Among my trees

Being a generous soul, I like the idea that the time left on my parking meter is going to be used by the next car owner who pulls into my spot. But damn it, under the new rules, the clock goes back to zero the moment I leave.

So here you are in town with 20 minutes left on the clock and you don't want to give that time away.

Here's a good suggestion of how you can put those 20 minutes to good use - go for a stroll, starting at The Mill car park opposite the Daily News.

My first ramble for this paper was through Sir Victor Davies Park, so lets begin there.

It comprises primarily a native- plant collection, but we're going to sail past them.

There are two amazing exotics which predate the native plantings and they are worth a mention.

The two huge Magnolia campbellii trees by the river have huge pink chalice flowers in early June and are the first magnolias of the season.

A bit further on is a huge bamboo, Phyllostachys edulis. It's worth stopping for a moment because this is one of the most exciting plants in the city.

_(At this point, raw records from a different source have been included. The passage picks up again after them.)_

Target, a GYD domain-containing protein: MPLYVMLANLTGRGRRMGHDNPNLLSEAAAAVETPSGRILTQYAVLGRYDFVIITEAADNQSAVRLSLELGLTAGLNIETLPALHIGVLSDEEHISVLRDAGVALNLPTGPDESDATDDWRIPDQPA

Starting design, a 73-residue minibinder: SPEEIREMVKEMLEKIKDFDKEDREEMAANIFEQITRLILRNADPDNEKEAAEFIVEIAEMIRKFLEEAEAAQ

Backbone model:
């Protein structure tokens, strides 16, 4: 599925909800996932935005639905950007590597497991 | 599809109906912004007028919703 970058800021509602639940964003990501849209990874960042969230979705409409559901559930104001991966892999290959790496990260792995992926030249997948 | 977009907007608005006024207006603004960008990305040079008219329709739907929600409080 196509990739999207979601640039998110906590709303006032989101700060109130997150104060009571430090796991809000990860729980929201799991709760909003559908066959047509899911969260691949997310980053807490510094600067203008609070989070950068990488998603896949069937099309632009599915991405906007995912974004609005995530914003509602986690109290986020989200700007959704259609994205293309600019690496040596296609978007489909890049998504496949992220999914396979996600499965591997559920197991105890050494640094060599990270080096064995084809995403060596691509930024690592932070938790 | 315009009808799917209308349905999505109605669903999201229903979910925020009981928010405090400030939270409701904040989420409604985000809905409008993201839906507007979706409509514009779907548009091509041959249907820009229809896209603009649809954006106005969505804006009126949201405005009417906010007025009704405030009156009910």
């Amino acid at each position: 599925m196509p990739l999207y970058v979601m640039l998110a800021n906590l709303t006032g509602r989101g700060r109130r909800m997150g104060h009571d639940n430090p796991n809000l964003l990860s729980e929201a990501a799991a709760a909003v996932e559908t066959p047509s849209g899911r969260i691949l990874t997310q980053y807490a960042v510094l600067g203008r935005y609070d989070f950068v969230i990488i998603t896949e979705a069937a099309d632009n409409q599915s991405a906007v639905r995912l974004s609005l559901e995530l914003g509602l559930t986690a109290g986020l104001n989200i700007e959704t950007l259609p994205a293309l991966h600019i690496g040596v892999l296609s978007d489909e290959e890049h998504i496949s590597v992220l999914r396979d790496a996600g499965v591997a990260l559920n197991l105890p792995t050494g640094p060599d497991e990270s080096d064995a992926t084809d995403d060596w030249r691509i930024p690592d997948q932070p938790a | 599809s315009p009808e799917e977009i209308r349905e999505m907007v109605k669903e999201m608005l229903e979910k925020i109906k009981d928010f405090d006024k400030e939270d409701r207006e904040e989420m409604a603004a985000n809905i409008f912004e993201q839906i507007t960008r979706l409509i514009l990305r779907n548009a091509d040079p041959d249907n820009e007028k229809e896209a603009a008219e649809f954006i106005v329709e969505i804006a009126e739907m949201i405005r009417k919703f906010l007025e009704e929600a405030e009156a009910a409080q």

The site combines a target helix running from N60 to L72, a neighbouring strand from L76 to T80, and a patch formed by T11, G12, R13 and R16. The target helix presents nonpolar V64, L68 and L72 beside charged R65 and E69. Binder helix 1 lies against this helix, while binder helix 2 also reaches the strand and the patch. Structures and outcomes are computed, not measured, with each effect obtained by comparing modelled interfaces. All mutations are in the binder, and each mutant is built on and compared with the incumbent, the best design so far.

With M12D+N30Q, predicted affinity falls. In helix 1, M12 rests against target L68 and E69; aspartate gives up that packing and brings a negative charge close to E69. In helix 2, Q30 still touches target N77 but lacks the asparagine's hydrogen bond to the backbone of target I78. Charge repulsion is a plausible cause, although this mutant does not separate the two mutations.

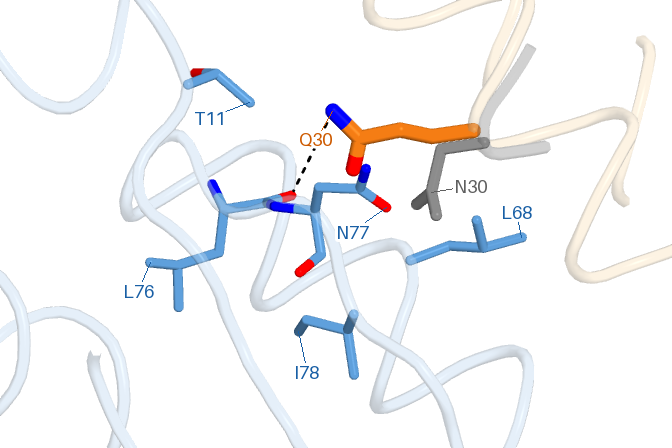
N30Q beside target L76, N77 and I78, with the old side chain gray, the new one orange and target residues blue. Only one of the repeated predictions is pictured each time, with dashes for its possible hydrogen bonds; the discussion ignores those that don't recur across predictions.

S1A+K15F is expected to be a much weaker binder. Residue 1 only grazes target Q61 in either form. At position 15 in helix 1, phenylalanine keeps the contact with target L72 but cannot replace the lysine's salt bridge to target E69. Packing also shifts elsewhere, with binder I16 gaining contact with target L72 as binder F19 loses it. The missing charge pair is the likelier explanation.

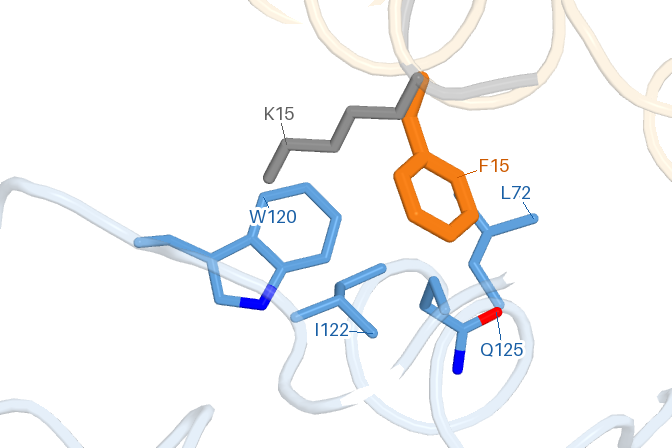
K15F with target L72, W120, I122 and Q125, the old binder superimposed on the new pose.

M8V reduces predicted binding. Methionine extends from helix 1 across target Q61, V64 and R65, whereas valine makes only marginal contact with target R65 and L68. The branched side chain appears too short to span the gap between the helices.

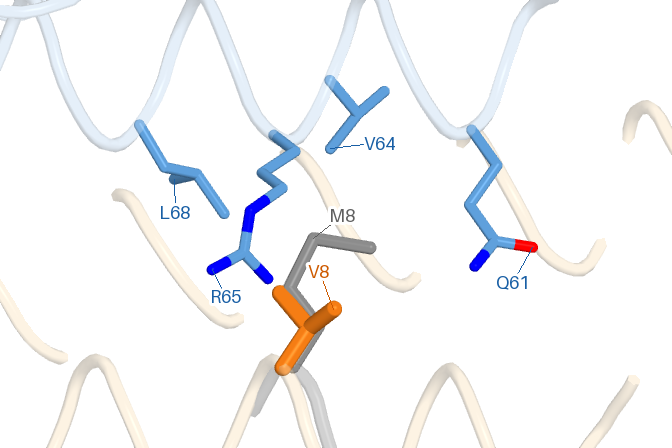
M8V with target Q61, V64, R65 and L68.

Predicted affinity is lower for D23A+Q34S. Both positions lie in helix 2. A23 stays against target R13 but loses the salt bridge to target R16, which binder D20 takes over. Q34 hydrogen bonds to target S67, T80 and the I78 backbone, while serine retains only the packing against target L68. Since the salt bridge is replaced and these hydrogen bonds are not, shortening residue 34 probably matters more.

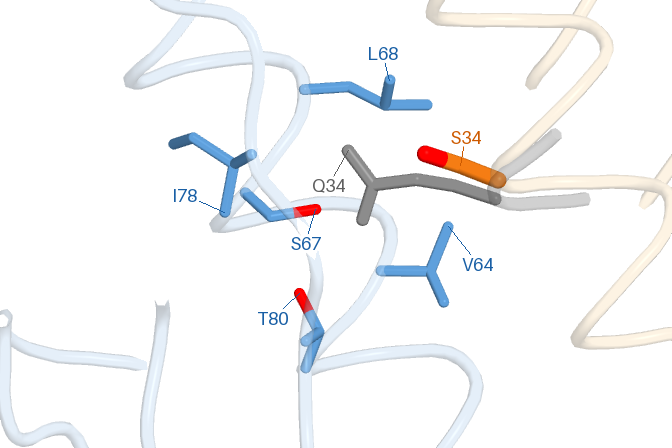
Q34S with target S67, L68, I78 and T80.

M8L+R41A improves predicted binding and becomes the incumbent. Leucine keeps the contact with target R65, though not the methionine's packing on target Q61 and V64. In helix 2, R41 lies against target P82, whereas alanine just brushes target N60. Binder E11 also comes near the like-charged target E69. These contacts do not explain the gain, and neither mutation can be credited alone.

As the name implies, it's edible, well at least the new season shoots are when they first emerge, for they can be used like asparagus.

But it's the overall height and enormity of this clump that is really special, like something out of Chinese kung-fu movies.

In China, they use it for construction purposes and even for scaffolding. I can still remember the shock of seeing a skyscraper under construction, with bamboo scaffolding reaching skywards.

At the end by the bollards is a magnificent pohutukawa. Turn left to see a huge Moreton Bay fig, Ficus macrophylla by the red Mill building on the left. Related to edible figs and the indoor rubber plants, it's a dramatic-looking tree.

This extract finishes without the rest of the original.